This is Trump's Charlottesville connection

President Trump boasted Tuesday that he actually has a business connection to Charlottesville, Va., where violent protests erupted over the weekend, killing one woman and injuring multiple others.

“I own actually one of the largest wineries in the United States. It is in Charlottesville," Trump said after a press conference at Trump Tower in New York Tuesday.

“It’s a great place and it’s been pretty badly hurt over the last couple of days,” he added.

Trump bought the vineyard in 2011 and reopened it as Trump Winery in 2015, turning the business over to his son, Eric Trump, who now serves as the owner and president.

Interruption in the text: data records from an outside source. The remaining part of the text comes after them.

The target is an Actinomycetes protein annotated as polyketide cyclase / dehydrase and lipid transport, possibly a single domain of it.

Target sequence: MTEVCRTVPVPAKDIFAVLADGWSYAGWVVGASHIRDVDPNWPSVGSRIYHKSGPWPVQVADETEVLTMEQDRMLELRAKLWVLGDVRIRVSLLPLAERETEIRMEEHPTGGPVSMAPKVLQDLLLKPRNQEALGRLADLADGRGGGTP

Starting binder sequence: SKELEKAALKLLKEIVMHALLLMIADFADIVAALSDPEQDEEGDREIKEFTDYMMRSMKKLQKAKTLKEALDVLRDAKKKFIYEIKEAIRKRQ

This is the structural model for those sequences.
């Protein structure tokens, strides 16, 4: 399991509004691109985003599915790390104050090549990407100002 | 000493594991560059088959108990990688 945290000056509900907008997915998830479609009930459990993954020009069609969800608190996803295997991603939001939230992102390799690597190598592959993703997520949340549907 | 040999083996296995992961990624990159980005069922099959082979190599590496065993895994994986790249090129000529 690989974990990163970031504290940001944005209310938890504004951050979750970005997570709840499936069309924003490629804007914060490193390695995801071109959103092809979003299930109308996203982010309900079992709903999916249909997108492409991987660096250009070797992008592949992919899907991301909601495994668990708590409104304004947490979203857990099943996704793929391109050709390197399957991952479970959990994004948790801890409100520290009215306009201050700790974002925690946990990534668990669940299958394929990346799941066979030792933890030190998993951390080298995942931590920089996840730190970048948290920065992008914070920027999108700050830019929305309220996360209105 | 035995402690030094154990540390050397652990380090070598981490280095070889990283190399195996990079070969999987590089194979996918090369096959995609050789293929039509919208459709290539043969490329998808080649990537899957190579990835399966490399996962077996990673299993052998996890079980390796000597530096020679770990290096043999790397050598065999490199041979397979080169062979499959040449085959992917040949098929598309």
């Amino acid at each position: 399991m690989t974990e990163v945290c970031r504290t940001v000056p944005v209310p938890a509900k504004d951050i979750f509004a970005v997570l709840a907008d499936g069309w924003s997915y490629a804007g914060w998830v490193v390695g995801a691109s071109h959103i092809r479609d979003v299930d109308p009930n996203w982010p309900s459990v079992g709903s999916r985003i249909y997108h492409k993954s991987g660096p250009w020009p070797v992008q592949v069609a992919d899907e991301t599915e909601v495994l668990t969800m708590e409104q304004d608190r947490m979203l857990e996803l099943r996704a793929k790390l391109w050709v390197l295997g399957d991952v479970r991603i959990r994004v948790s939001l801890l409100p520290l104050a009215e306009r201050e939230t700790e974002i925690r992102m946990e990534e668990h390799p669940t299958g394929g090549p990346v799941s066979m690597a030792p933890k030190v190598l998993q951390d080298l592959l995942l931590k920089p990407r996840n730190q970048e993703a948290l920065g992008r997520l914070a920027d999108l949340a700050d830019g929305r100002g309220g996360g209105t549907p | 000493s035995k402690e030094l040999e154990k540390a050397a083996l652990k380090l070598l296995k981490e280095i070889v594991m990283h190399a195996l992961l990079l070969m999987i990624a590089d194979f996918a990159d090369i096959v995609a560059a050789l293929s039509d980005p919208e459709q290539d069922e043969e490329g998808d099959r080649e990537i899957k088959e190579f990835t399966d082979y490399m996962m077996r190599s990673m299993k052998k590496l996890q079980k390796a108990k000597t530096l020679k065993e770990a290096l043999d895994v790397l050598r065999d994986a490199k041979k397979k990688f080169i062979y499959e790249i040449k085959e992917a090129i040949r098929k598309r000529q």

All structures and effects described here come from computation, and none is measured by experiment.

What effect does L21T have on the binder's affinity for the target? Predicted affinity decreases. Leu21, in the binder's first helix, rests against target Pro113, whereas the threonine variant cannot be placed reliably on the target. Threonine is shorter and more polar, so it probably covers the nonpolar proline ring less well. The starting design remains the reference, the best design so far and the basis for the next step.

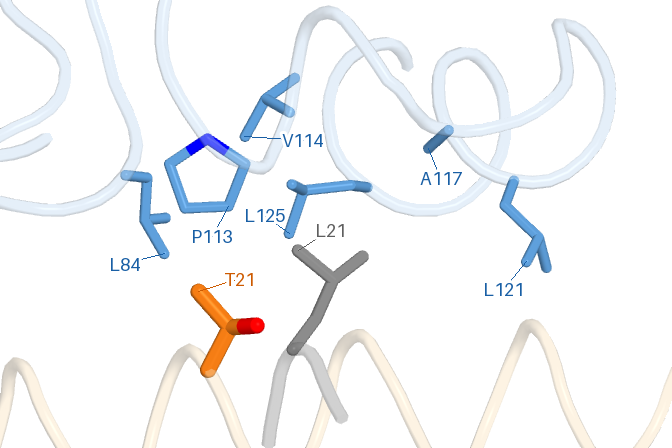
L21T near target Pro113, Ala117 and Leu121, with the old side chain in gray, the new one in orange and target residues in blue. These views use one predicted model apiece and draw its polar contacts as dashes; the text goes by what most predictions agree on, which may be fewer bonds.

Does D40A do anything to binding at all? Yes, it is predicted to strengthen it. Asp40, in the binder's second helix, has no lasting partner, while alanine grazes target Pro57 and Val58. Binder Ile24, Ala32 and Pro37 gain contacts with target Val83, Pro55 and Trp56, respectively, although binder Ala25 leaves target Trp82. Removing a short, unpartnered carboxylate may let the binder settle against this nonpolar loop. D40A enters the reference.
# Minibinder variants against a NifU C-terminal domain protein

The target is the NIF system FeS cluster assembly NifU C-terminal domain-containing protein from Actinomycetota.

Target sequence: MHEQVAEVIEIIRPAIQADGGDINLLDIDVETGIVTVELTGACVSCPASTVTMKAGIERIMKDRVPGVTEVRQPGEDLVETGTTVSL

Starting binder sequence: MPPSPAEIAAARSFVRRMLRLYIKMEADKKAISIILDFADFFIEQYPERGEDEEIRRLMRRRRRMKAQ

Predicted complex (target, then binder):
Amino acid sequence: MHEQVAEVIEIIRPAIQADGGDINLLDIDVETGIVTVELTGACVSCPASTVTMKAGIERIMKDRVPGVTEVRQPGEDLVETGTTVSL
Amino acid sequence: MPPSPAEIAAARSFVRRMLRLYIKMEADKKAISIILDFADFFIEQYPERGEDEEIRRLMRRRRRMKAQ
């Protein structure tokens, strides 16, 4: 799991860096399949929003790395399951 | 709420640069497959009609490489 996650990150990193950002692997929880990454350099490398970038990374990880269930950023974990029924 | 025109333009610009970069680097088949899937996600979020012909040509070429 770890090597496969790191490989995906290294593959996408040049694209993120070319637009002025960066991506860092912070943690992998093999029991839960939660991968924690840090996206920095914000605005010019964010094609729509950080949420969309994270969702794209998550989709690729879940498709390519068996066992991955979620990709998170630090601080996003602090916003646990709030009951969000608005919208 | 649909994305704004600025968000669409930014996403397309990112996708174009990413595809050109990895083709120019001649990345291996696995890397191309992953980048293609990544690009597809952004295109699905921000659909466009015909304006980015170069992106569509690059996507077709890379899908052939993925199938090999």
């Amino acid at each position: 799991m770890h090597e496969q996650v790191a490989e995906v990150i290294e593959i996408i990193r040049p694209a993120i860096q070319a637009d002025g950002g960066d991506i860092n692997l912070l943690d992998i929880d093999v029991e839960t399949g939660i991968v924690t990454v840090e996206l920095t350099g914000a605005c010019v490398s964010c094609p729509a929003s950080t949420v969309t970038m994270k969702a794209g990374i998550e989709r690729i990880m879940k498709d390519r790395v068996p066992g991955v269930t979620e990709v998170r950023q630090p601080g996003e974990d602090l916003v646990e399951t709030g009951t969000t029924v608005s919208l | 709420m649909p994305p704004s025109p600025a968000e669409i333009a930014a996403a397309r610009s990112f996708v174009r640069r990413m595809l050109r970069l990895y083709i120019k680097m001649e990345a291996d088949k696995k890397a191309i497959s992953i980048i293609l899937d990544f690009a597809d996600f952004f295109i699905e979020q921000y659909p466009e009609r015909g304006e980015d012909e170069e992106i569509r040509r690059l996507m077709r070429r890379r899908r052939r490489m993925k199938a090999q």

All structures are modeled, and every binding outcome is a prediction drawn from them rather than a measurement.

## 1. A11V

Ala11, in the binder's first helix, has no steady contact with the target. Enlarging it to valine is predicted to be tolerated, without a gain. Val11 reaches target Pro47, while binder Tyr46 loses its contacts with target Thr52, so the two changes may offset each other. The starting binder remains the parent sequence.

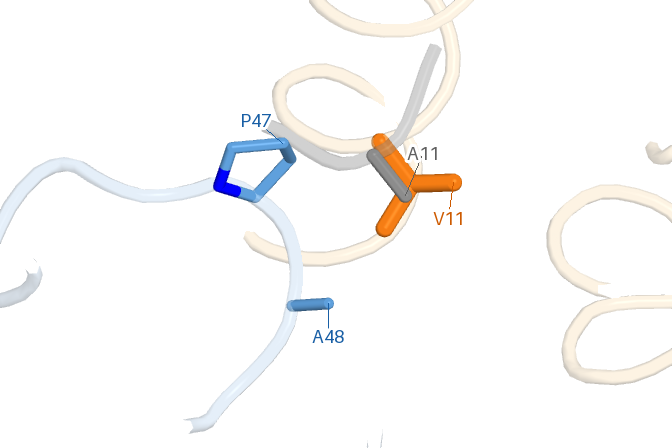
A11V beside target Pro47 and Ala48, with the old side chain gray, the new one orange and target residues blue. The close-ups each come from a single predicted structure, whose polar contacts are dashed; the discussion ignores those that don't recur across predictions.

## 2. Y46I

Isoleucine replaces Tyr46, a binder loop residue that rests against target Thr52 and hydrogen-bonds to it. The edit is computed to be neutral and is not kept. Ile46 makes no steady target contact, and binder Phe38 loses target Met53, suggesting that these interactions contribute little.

According to the winery’s website, the business is “not owned, managed or affiliated with Donald J. Trump, The Trump Organization or any of their affiliates.”

In an interview with FOX Business’ Cheryl Casone duing the winery’s grand opening in July of 2015, Eric Trump said that it is the “largest distributive winery on the East Coast in the United States. We do 55,000 cases of wine a year.”

Trump has been criticized this week for his initial remarks regarding white nationalists and neo-Nazi groups protesting the removal of a statue of Confederate General Robert E. Lee, saying both sides – the left and the right – are to blame. On Tuesday, he later backed up his statement again, saying, “You had a group on one side that was bad. You had a group on the other side that was also very violent. Nobody wants to say that. I’ll say it right now.”

Trump, however, did condemn neo-Nazis but added that “not all of those people were neo-Nazis, believe me. Not all of those people were white supremacists by any stretch.” Additionally, he criticized the “alt-left” group that he said was “very, very violent” when confronting the while nationalist and neo-Nazi groups that had gathered in Charlottesville.